◆ **WHAT TO PRODUCE**
Go through the records and copy each line where the word "Amino" occurs.

◆ **RECORDS FOR THE TASK**
**********
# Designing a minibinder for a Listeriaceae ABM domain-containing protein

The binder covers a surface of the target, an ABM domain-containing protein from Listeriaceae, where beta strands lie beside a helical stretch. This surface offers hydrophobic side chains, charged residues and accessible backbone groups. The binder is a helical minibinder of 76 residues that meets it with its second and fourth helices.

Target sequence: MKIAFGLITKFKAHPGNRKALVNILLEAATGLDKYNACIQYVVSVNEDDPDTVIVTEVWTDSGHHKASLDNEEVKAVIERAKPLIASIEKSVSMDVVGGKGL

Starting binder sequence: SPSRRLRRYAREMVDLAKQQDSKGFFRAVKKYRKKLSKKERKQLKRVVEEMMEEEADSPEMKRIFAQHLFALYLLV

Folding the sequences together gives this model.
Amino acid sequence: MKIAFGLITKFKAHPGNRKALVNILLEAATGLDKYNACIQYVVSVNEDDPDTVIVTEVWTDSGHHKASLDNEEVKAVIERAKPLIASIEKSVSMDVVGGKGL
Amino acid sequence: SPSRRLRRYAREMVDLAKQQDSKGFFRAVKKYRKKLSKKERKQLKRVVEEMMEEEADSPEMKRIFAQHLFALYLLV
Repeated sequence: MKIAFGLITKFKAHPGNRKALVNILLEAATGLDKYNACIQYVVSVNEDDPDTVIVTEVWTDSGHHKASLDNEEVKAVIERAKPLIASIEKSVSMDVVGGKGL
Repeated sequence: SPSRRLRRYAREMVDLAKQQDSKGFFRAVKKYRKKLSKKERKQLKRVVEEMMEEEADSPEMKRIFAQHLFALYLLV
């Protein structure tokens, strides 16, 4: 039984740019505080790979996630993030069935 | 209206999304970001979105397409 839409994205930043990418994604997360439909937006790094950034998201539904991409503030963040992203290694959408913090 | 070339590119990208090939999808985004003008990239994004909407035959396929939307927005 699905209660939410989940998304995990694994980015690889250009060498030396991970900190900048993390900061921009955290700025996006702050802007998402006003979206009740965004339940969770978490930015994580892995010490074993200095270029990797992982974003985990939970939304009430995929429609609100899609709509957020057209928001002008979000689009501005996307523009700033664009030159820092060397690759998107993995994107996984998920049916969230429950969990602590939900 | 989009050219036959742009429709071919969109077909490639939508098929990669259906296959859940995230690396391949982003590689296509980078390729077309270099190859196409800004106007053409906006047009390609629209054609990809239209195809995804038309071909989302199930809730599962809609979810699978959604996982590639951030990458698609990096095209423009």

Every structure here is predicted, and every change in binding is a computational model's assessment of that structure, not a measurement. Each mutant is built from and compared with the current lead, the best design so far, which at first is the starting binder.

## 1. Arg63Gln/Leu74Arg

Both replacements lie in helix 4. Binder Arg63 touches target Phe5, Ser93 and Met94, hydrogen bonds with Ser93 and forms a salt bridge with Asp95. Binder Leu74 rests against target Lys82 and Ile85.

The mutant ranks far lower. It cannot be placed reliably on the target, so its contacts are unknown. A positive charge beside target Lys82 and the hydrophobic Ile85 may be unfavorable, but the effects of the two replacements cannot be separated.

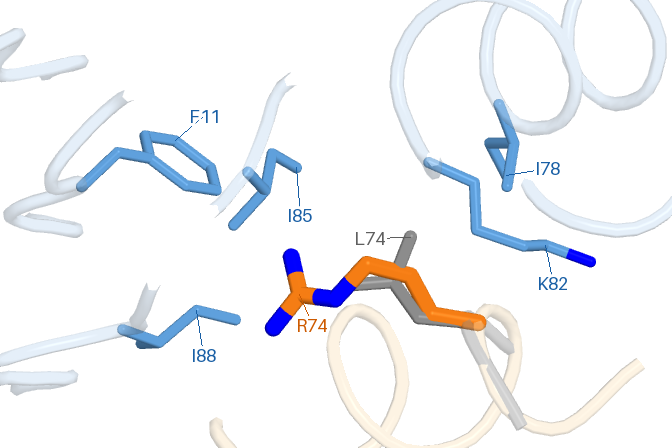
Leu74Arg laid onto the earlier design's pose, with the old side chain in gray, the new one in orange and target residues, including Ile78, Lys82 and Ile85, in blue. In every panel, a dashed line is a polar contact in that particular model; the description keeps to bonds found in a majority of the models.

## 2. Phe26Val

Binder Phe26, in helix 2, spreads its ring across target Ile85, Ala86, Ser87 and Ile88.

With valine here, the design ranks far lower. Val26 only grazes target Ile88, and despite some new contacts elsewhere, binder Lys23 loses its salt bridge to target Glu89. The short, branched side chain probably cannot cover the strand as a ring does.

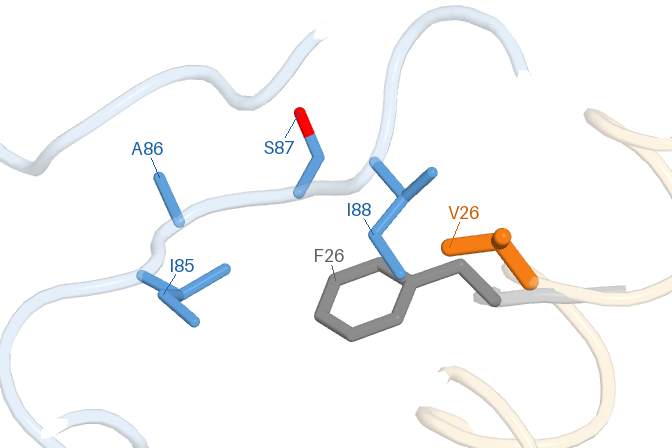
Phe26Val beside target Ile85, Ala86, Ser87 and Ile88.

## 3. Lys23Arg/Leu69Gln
**********
◆ **THE ANSWER**
Amino acid sequence: MKIAFGLITKFKAHPGNRKALVNILLEAATGLDKYNACIQYVVSVNEDDPDTVIVTEVWTDSGHHKASLDNEEVKAVIERAKPLIASIEKSVSMDVVGGKGL
Amino acid sequence: SPSRRLRRYAREMVDLAKQQDSKGFFRAVKKYRKKLSKKERKQLKRVVEEMMEEEADSPEMKRIFAQHLFALYLLV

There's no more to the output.